[TASK GOAL] Read through the listing below and return only the lines containing "regulator".

[THE DATA]
'''
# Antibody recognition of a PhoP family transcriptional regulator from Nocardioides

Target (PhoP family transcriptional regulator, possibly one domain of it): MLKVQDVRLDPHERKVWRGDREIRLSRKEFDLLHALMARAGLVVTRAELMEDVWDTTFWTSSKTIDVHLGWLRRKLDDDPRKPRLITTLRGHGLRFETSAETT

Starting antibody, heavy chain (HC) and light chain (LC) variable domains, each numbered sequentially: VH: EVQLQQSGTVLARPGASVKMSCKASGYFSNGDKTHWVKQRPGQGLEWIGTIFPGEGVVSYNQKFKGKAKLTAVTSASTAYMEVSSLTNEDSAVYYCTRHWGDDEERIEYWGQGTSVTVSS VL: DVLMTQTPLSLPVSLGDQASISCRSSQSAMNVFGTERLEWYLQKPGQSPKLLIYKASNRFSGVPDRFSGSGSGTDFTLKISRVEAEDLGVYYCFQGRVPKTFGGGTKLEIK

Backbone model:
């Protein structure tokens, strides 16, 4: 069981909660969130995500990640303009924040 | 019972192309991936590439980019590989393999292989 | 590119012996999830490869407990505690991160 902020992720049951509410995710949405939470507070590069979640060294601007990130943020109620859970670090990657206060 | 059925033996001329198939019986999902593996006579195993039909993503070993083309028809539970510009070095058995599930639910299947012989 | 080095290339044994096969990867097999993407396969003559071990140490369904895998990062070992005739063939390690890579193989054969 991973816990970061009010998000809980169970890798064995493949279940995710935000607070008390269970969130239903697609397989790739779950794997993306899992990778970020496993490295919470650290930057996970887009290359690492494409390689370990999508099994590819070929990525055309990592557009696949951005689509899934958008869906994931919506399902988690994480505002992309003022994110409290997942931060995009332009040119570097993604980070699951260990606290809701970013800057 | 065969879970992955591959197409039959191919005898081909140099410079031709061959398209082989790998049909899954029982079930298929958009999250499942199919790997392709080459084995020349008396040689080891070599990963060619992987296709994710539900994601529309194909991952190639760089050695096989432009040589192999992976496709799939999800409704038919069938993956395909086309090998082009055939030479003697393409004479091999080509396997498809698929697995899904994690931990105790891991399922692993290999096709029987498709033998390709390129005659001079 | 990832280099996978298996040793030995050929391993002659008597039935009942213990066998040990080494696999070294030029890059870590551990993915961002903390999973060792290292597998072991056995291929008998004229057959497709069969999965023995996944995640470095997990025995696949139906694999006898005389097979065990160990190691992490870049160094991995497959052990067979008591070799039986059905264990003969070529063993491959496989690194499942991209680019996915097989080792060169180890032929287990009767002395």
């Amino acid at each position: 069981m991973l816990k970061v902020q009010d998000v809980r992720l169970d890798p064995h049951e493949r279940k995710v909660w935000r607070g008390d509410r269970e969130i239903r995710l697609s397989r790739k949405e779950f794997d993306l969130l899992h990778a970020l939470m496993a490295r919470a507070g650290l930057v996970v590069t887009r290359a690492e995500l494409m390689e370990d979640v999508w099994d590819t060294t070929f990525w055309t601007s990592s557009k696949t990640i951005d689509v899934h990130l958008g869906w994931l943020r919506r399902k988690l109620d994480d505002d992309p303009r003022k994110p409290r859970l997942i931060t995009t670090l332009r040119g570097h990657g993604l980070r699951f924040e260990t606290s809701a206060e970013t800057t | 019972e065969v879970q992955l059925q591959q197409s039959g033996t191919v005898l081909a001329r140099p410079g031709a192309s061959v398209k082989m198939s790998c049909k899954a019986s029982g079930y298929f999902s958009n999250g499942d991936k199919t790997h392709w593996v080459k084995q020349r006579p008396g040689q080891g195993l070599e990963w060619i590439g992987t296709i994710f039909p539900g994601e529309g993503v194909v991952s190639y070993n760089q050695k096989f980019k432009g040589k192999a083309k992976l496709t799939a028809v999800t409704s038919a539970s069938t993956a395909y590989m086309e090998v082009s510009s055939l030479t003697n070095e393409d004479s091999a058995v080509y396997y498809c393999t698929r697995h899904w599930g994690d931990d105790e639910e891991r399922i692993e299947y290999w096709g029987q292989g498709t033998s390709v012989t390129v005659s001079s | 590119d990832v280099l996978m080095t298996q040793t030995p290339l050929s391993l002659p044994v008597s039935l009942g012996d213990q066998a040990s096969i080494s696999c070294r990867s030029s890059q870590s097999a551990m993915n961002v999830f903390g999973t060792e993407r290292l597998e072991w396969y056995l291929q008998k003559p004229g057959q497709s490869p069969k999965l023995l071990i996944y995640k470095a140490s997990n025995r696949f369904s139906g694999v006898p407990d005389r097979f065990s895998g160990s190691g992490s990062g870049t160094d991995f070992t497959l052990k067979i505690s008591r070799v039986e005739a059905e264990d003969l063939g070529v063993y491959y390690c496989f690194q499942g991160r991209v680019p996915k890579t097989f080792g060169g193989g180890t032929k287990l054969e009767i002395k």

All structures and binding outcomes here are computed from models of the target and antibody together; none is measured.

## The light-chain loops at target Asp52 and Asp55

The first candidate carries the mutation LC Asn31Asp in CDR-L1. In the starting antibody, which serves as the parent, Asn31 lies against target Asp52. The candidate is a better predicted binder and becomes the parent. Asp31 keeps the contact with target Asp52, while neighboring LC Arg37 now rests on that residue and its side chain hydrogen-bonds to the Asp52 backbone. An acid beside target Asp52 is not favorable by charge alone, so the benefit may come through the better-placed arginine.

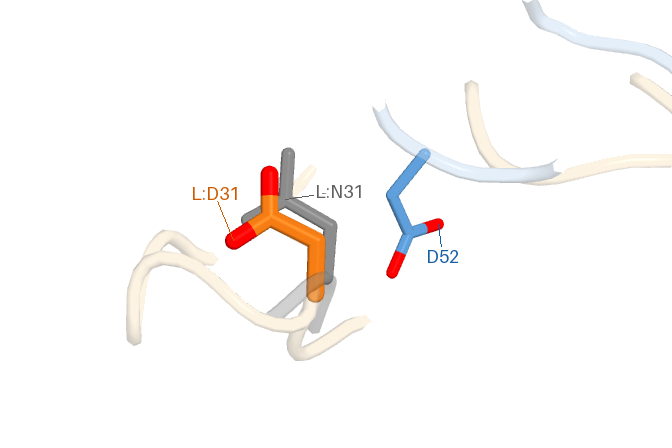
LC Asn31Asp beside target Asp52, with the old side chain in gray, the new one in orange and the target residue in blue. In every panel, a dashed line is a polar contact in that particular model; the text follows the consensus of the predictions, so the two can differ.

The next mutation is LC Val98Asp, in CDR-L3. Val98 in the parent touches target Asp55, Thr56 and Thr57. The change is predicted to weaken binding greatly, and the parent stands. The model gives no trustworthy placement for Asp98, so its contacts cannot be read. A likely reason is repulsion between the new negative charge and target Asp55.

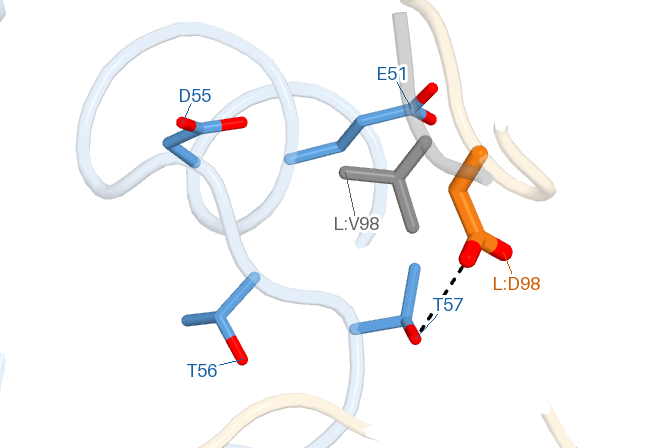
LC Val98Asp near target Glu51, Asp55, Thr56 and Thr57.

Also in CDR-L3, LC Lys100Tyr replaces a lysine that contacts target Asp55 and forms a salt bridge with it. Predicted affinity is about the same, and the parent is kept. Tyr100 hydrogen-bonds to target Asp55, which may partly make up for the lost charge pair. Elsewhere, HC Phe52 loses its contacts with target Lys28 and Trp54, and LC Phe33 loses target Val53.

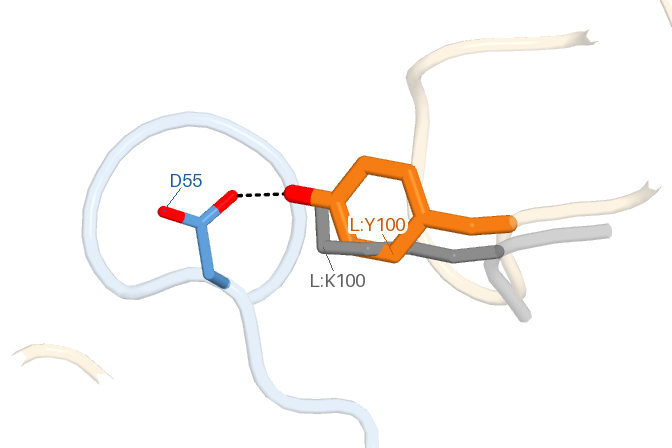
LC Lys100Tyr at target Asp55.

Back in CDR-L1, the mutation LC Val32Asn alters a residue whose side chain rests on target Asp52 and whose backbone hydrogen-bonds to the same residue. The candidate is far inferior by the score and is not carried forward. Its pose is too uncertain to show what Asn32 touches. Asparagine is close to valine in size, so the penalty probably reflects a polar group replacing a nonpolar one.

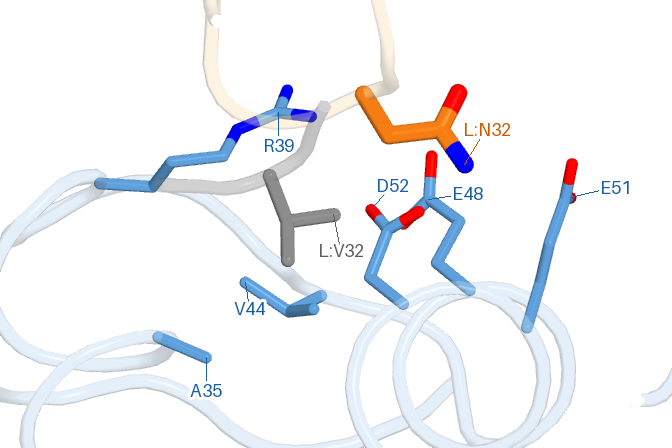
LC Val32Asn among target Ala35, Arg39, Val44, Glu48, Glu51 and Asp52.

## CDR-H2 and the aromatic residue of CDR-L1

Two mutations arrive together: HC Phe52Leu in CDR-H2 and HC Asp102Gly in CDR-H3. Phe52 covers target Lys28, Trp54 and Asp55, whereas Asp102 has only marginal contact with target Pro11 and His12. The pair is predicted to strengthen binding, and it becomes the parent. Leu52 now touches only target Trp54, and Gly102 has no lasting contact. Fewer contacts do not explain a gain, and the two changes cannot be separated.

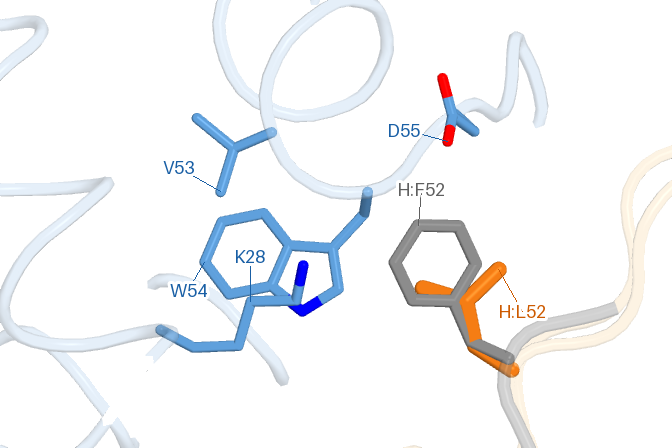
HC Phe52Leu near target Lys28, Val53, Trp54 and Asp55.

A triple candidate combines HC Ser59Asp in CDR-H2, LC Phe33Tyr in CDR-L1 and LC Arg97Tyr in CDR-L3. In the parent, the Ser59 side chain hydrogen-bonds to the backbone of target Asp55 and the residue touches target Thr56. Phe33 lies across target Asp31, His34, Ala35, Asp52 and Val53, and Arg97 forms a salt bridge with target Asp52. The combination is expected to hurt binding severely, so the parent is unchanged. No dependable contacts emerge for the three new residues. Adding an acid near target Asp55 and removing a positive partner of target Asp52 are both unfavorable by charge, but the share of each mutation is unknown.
'''
[ANSWER SECTION]
# Antibody recognition of a PhoP family transcriptional regulator from Nocardioides
Target (PhoP family transcriptional regulator, possibly one domain of it): MLKVQDVRLDPHERKVWRGDREIRLSRKEFDLLHALMARAGLVVTRAELMEDVWDTTFWTSSKTIDVHLGWLRRKLDDDPRKPRLITTLRGHGLRFETSAETT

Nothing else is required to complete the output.